Refrigerator Hermetic Compressors

The most expensive part in the condensing unit is the compressor. It is the heart, the pump that circulates the refrigerant as the heart does with the blood. A hermetic compressor is the most common one found in residential and light commercial air conditioning

and refrigeration systems. In Fig. 3-8 a typical hermetic compressor is illustrated. They are sealed units and cannot be serviced internally in the field. There are re-building shops that have the equipment to cut them open, replace defective parts an weld the shell together again. These compressors are suction cooled. This means that enough cool gas must return to the compressor from the evaporator coil to maintain a desired compressor operating temperature.

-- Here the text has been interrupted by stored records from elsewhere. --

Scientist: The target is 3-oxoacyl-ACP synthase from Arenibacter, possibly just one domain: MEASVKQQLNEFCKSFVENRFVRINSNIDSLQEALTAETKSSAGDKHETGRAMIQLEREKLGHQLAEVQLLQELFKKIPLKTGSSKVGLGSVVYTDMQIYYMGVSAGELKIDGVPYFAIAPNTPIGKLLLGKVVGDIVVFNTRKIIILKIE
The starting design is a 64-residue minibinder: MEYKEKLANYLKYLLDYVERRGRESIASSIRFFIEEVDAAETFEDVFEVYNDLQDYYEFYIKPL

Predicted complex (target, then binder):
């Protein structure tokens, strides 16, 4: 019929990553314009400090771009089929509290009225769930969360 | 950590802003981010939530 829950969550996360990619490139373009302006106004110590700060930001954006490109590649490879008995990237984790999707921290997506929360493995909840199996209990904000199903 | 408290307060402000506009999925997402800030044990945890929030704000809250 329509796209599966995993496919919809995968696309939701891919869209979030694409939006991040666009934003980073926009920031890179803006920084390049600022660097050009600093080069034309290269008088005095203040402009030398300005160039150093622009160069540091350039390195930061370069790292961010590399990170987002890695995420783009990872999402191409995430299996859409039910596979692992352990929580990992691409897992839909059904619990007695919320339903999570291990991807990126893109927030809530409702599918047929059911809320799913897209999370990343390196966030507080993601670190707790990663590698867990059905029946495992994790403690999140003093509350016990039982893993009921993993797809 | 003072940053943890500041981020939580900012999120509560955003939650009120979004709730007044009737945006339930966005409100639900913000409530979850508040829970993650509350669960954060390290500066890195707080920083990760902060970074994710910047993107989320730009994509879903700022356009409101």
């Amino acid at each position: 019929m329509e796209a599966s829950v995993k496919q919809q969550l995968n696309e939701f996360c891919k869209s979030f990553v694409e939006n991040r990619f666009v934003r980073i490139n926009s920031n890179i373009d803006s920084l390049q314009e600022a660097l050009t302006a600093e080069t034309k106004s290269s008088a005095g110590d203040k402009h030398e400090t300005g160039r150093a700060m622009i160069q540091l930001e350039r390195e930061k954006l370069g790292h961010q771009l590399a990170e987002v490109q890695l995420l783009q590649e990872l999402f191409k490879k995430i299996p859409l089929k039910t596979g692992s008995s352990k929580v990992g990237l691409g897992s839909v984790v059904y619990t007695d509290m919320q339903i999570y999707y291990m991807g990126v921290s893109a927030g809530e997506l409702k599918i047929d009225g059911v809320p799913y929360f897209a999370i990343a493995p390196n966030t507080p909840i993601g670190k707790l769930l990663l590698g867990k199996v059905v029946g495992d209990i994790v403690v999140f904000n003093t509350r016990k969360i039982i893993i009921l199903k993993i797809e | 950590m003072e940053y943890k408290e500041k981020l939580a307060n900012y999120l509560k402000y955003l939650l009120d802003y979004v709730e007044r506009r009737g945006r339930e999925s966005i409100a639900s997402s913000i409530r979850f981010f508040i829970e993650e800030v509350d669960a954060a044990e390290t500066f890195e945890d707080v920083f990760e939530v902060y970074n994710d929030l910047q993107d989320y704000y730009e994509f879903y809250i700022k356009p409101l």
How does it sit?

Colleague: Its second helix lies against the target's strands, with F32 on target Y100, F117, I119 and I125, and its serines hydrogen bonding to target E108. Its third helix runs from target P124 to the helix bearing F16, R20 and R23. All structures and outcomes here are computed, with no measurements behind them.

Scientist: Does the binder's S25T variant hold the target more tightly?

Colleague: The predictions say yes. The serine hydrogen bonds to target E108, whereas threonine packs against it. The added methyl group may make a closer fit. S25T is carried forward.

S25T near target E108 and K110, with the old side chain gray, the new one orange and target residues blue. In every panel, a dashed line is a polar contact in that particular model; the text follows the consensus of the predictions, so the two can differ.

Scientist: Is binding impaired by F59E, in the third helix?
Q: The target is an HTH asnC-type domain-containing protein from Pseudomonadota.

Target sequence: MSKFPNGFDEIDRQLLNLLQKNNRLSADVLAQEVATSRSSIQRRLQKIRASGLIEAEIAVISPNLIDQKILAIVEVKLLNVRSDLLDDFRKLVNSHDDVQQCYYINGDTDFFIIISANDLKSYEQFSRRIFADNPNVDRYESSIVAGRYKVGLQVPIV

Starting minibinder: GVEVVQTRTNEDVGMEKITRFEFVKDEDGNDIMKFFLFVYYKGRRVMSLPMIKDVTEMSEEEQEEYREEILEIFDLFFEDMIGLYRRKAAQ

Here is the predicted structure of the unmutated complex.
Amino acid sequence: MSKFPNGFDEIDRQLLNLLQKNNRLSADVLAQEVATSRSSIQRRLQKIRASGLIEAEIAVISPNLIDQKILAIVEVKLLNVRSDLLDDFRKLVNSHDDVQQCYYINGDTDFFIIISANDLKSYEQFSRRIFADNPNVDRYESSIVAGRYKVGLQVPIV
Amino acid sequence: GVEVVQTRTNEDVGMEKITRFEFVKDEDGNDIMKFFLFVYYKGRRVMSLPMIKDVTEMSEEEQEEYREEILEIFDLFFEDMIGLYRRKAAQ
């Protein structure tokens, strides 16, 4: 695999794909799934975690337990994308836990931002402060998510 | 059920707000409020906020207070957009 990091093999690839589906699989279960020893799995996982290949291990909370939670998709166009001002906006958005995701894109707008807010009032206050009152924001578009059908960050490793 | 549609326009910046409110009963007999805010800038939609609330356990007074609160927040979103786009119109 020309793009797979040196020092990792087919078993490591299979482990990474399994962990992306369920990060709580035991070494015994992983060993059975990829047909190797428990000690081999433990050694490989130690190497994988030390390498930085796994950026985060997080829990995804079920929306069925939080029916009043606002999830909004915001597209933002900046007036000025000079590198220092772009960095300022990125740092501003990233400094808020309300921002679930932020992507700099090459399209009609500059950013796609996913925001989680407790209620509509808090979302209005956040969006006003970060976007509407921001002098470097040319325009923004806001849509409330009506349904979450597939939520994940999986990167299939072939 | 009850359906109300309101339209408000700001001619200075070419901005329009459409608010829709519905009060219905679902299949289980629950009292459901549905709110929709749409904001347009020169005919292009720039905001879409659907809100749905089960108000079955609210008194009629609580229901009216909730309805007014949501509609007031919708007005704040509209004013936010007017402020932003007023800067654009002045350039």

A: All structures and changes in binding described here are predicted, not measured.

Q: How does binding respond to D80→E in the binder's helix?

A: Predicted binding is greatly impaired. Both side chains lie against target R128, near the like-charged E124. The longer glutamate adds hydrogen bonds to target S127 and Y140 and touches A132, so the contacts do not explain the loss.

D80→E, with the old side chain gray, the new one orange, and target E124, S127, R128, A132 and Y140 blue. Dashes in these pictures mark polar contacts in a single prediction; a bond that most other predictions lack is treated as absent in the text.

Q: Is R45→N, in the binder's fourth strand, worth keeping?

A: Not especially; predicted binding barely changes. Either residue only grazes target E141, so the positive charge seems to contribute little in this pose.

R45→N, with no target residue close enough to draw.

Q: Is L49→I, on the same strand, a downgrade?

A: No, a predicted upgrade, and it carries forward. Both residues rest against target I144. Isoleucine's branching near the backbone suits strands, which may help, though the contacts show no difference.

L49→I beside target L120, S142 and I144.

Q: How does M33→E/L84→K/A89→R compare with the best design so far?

An electric motor sealed in the shell drives a crankshaft and one or more pistons to operate a reciprocal compressor. In the case of a hermetic rotary type of compressor, vanes similar to those on a water pump impeller or vanes on an oil pump do the pumping instead of the pistons.

Located on the shell are pieces of pipe that have been welded to the body to give access to the high side and low side of the compressor. There might also be small tubes that can be used to charge the system or install pressure operated controls. The larger of the pipes is the low side, or suction side of the system. The smaller pipe is the discharge side, or hot gas line. These short stubs of pipe may be either steel or copper. The refrigeration piping is soldered to them.


Hermetic compressors can be used in small reach in refrigerators and are rated at fractional hp (horsepower). They range from 1/14 to 60 ton cooling capacity.  The larger tonnages are used in commercial units. When deciding whether you should have a compressor re-built, first check the price of a new one. Make sure the condition of the rest of the condensing unit warrants an investment as large as a new compressor. If the condenser coil is rotten and the whole cabinet is held together by rust, the customer might want to replace the whole thing. Good customer relations builds confidence in a technician.